# [Extracted records]
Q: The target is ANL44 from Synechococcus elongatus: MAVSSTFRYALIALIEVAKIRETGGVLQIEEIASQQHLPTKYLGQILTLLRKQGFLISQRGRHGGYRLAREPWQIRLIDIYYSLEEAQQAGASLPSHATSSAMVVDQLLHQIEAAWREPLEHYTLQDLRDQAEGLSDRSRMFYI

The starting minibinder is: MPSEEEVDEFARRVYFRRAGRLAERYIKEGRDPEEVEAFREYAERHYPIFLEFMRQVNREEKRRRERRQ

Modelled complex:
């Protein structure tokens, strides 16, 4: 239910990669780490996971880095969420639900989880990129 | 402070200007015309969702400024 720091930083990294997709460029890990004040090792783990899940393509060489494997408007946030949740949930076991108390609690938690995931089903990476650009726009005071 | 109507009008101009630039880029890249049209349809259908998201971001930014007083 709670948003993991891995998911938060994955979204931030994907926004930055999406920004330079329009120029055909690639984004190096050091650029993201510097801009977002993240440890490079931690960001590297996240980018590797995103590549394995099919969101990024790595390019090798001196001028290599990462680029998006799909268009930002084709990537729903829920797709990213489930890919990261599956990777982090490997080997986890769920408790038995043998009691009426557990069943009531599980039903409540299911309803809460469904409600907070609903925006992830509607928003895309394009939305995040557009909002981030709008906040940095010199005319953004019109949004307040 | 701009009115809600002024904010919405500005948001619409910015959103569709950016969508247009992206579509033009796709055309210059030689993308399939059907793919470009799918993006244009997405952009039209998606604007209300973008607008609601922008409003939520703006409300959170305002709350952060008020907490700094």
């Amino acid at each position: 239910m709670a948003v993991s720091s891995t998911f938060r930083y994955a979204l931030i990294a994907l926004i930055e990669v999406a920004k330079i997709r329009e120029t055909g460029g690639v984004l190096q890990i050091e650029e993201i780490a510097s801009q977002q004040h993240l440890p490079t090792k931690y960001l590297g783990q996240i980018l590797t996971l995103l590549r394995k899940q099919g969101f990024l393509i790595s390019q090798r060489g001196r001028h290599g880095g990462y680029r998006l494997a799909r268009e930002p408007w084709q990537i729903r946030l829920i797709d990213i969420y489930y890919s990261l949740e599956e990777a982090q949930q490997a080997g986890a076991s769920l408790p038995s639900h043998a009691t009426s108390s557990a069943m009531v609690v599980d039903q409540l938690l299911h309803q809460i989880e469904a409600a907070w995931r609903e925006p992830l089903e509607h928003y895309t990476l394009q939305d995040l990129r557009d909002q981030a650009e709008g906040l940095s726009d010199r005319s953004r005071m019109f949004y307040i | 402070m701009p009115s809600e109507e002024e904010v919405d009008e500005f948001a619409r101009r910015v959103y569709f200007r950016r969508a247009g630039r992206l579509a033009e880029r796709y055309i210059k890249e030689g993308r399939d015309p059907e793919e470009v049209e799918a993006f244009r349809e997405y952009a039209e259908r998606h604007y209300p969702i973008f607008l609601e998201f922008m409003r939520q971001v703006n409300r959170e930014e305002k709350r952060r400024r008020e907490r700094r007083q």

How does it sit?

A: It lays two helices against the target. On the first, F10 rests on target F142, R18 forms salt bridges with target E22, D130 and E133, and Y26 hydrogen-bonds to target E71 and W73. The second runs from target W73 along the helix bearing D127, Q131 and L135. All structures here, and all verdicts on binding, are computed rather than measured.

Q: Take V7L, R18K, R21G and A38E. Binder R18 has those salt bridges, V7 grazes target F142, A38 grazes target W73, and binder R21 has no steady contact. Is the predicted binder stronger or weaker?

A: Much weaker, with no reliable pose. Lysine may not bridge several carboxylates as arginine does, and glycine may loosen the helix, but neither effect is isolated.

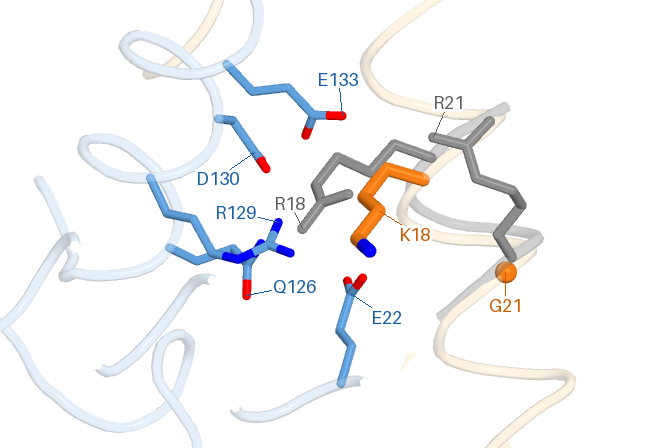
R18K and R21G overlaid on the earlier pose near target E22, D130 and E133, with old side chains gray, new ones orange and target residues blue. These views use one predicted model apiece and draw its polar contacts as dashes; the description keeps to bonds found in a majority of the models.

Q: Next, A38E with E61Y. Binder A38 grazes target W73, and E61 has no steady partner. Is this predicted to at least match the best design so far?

# [PROBLEM]
Could you retype all the entries exactly, skipping the pictures?

# [COMPLETED EXERCISE]
Q: The target is ANL44 from Synechococcus elongatus: MAVSSTFRYALIALIEVAKIRETGGVLQIEEIASQQHLPTKYLGQILTLLRKQGFLISQRGRHGGYRLAREPWQIRLIDIYYSLEEAQQAGASLPSHATSSAMVVDQLLHQIEAAWREPLEHYTLQDLRDQAEGLSDRSRMFYI

The starting minibinder is: MPSEEEVDEFARRVYFRRAGRLAERYIKEGRDPEEVEAFREYAERHYPIFLEFMRQVNREEKRRRERRQ

Modelled complex:
């Protein structure tokens, strides 16, 4: 239910990669780490996971880095969420639900989880990129 | 402070200007015309969702400024 720091930083990294997709460029890990004040090792783990899940393509060489494997408007946030949740949930076991108390609690938690995931089903990476650009726009005071 | 109507009008101009630039880029890249049209349809259908998201971001930014007083 709670948003993991891995998911938060994955979204931030994907926004930055999406920004330079329009120029055909690639984004190096050091650029993201510097801009977002993240440890490079931690960001590297996240980018590797995103590549394995099919969101990024790595390019090798001196001028290599990462680029998006799909268009930002084709990537729903829920797709990213489930890919990261599956990777982090490997080997986890769920408790038995043998009691009426557990069943009531599980039903409540299911309803809460469904409600907070609903925006992830509607928003895309394009939305995040557009909002981030709008906040940095010199005319953004019109949004307040 | 701009009115809600002024904010919405500005948001619409910015959103569709950016969508247009992206579509033009796709055309210059030689993308399939059907793919470009799918993006244009997405952009039209998606604007209300973008607008609601922008409003939520703006409300959170305002709350952060008020907490700094």
């Amino acid at each position: 239910m709670a948003v993991s720091s891995t998911f938060r930083y994955a979204l931030i990294a994907l926004i930055e990669v999406a920004k330079i997709r329009e120029t055909g460029g690639v984004l190096q890990i050091e650029e993201i780490a510097s801009q977002q004040h993240l440890p490079t090792k931690y960001l590297g783990q996240i980018l590797t996971l995103l590549r394995k899940q099919g969101f990024l393509i790595s390019q090798r060489g001196r001028h290599g880095g990462y680029r998006l494997a799909r268009e930002p408007w084709q990537i729903r946030l829920i797709d990213i969420y489930y890919s990261l949740e599956e990777a982090q949930q490997a080997g986890a076991s769920l408790p038995s639900h043998a009691t009426s108390s557990a069943m009531v609690v599980d039903q409540l938690l299911h309803q809460i989880e469904a409600a907070w995931r609903e925006p992830l089903e509607h928003y895309t990476l394009q939305d995040l990129r557009d909002q981030a650009e709008g906040l940095s726009d010199r005319s953004r005071m019109f949004y307040i | 402070m701009p009115s809600e109507e002024e904010v919405d009008e500005f948001a619409r101009r910015v959103y569709f200007r950016r969508a247009g630039r992206l579509a033009e880029r796709y055309i210059k890249e030689g993308r399939d015309p059907e793919e470009v049209e799918a993006f244009r349809e997405y952009a039209e259908r998606h604007y209300p969702i973008f607008l609601e998201f922008m409003r939520q971001v703006n409300r959170e930014e305002k709350r952060r400024r008020e907490r700094r007083q």

How does it sit?

A: It lays two helices against the target. On the first, F10 rests on target F142, R18 forms salt bridges with target E22, D130 and E133, and Y26 hydrogen-bonds to target E71 and W73. The second runs from target W73 along the helix bearing D127, Q131 and L135. All structures here, and all verdicts on binding, are computed rather than measured.

Q: Take V7L, R18K, R21G and A38E. Binder R18 has those salt bridges, V7 grazes target F142, A38 grazes target W73, and binder R21 has no steady contact. Is the predicted binder stronger or weaker?

A: Much weaker, with no reliable pose. Lysine may not bridge several carboxylates as arginine does, and glycine may loosen the helix, but neither effect is isolated.

R18K and R21G overlaid on the earlier pose near target E22, D130 and E133, with old side chains gray, new ones orange and target residues blue. These views use one predicted model apiece and draw its polar contacts as dashes; the description keeps to bonds found in a majority of the models.

Q: Next, A38E with E61Y. Binder A38 grazes target W73, and E61 has no steady partner. Is this predicted to at least match the best design so far?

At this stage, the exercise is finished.